*** Opening Source information ***
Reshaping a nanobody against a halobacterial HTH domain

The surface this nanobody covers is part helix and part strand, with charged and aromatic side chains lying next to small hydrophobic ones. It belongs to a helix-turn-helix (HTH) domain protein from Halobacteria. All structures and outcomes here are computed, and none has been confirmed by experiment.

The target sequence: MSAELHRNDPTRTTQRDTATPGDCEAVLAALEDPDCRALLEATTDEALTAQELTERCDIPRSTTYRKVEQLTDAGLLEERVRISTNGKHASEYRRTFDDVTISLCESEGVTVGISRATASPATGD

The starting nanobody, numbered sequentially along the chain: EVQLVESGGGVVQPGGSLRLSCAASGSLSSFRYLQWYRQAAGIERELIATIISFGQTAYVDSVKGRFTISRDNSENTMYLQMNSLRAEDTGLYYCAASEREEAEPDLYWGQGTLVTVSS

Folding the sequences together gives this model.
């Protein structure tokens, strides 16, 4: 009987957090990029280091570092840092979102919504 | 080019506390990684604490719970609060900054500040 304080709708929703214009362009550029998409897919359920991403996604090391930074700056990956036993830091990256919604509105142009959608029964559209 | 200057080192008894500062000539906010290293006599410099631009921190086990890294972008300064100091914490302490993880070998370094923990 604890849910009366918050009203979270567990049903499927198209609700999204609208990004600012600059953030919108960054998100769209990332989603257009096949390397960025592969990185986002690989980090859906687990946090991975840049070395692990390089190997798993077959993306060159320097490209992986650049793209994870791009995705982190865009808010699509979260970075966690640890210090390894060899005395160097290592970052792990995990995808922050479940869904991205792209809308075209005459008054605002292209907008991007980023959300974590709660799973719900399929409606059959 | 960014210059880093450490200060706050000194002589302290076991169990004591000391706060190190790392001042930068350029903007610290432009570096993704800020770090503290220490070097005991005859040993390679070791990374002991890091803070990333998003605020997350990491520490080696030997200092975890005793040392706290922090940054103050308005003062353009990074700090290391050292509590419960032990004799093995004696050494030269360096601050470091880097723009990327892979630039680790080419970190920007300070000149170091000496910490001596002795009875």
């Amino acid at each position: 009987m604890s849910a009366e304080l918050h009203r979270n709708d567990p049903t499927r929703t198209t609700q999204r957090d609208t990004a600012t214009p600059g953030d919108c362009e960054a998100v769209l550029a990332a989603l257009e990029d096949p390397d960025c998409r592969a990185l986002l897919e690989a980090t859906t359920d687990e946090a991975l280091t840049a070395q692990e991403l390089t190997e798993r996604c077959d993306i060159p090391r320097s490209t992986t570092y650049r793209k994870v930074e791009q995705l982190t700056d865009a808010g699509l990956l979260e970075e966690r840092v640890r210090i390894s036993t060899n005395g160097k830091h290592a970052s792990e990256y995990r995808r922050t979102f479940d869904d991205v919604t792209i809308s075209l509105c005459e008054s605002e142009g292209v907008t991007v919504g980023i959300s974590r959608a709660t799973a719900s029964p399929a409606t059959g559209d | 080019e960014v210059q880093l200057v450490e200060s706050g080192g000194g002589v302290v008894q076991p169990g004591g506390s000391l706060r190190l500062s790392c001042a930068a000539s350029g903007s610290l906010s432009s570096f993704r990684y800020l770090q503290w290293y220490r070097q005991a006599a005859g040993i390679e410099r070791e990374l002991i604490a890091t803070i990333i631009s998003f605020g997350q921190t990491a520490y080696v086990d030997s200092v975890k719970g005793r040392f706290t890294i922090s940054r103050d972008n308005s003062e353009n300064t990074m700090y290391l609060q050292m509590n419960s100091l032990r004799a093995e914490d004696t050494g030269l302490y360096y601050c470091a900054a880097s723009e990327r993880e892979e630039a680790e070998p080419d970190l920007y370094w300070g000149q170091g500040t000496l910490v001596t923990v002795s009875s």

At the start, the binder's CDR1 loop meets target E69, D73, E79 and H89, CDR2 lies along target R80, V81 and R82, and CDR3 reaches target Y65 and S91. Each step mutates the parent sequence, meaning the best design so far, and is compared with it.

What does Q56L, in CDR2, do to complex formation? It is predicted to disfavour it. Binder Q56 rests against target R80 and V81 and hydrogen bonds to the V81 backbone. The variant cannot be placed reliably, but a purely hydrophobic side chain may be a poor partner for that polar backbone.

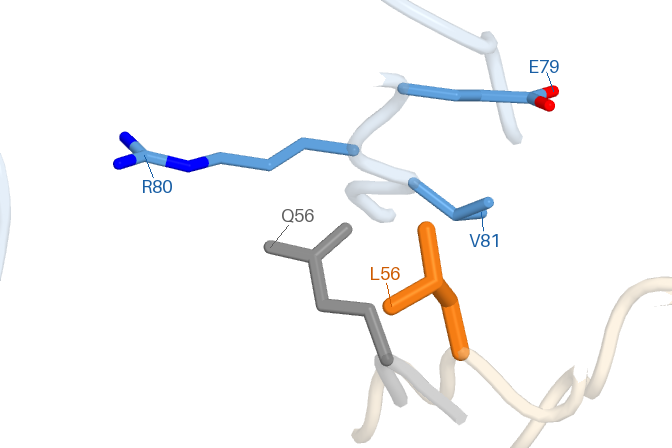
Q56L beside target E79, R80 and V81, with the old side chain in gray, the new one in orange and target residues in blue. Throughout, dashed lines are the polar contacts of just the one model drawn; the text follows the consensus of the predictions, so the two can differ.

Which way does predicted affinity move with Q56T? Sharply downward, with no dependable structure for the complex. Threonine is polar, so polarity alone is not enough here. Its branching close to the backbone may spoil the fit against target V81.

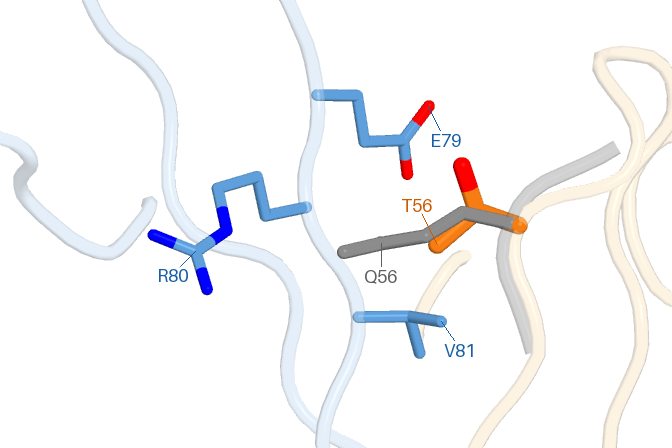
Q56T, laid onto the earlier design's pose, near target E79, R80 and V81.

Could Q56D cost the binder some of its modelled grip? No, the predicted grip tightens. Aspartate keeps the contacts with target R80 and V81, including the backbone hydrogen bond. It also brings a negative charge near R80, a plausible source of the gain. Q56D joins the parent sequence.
*** Closing Source information ***
*** Opening Source information ***
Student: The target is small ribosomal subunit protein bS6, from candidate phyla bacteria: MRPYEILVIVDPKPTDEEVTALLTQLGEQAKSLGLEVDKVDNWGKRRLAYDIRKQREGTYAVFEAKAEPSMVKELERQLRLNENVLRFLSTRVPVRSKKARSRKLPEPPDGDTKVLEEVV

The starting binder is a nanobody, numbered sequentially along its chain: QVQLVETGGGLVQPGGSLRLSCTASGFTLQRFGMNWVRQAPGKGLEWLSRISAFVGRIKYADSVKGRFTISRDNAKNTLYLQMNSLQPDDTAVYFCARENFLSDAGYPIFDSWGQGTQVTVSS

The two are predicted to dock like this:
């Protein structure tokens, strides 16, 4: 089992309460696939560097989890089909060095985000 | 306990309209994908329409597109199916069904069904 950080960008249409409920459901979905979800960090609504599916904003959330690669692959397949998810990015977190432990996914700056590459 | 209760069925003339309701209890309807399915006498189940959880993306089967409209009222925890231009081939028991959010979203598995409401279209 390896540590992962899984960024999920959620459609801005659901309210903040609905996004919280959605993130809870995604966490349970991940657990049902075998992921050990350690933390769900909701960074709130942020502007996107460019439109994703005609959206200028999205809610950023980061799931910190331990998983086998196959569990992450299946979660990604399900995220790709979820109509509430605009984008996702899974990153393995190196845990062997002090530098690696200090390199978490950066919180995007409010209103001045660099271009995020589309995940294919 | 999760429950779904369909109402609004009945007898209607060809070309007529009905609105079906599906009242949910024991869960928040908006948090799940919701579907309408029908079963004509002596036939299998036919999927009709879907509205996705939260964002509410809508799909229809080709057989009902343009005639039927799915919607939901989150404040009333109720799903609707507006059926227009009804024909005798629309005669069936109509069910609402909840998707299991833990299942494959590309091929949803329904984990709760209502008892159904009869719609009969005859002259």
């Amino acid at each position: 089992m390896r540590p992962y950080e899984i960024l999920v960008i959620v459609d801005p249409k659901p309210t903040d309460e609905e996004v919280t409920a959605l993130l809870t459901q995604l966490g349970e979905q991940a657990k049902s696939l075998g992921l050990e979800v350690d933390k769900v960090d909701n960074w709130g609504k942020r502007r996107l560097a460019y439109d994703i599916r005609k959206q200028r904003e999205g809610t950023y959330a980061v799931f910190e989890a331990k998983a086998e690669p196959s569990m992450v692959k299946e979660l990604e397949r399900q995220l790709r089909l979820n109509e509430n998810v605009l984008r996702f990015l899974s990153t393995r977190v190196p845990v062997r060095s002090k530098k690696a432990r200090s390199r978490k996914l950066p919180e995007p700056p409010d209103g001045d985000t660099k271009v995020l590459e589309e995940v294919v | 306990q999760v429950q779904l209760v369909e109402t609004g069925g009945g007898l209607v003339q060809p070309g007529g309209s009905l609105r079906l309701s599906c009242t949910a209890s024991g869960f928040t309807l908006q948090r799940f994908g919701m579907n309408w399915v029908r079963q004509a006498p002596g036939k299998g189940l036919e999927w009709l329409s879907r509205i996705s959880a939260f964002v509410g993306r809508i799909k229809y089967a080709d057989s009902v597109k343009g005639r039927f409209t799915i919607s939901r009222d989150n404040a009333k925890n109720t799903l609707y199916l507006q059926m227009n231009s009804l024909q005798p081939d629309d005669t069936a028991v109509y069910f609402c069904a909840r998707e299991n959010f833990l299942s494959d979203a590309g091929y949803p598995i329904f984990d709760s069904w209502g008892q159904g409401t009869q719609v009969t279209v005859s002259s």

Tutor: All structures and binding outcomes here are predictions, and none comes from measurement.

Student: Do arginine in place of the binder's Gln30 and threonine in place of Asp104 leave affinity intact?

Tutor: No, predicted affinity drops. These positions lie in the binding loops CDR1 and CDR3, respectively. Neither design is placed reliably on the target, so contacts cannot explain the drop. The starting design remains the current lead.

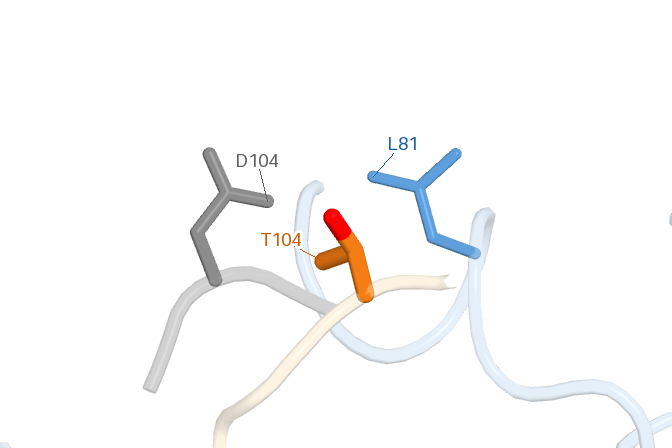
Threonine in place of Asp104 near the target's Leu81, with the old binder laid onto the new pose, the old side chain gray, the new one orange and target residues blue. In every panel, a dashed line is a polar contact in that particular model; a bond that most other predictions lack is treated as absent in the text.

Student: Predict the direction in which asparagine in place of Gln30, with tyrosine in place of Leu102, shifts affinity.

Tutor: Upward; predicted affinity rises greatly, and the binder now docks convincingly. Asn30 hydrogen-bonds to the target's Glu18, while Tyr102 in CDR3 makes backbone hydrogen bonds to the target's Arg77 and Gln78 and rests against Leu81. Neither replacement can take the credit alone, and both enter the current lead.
*** Closing Source information ***
● What this task involves:
Copy only what runs above from the line containing "What does Q56L, in" through the line containing "Could Q56D cost", exactly. Leave out the pictures.

● Answer to this problem:
What does Q56L, in CDR2, do to complex formation? It is predicted to disfavour it. Binder Q56 rests against target R80 and V81 and hydrogen bonds to the V81 backbone. The variant cannot be placed reliably, but a purely hydrophobic side chain may be a poor partner for that polar backbone.

Q56L beside target E79, R80 and V81, with the old side chain in gray, the new one in orange and target residues in blue. Throughout, dashed lines are the polar contacts of just the one model drawn; the text follows the consensus of the predictions, so the two can differ.

Which way does predicted affinity move with Q56T? Sharply downward, with no dependable structure for the complex. Threonine is polar, so polarity alone is not enough here. Its branching close to the backbone may spoil the fit against target V81.

Q56T, laid onto the earlier design's pose, near target E79, R80 and V81.

Could Q56D cost the binder some of its modelled grip? No, the predicted grip tightens. Aspartate keeps the contacts with target R80 and V81, including the backbone hydrogen bond. It also brings a negative charge near R80, a plausible source of the gain. Q56D joins the parent sequence.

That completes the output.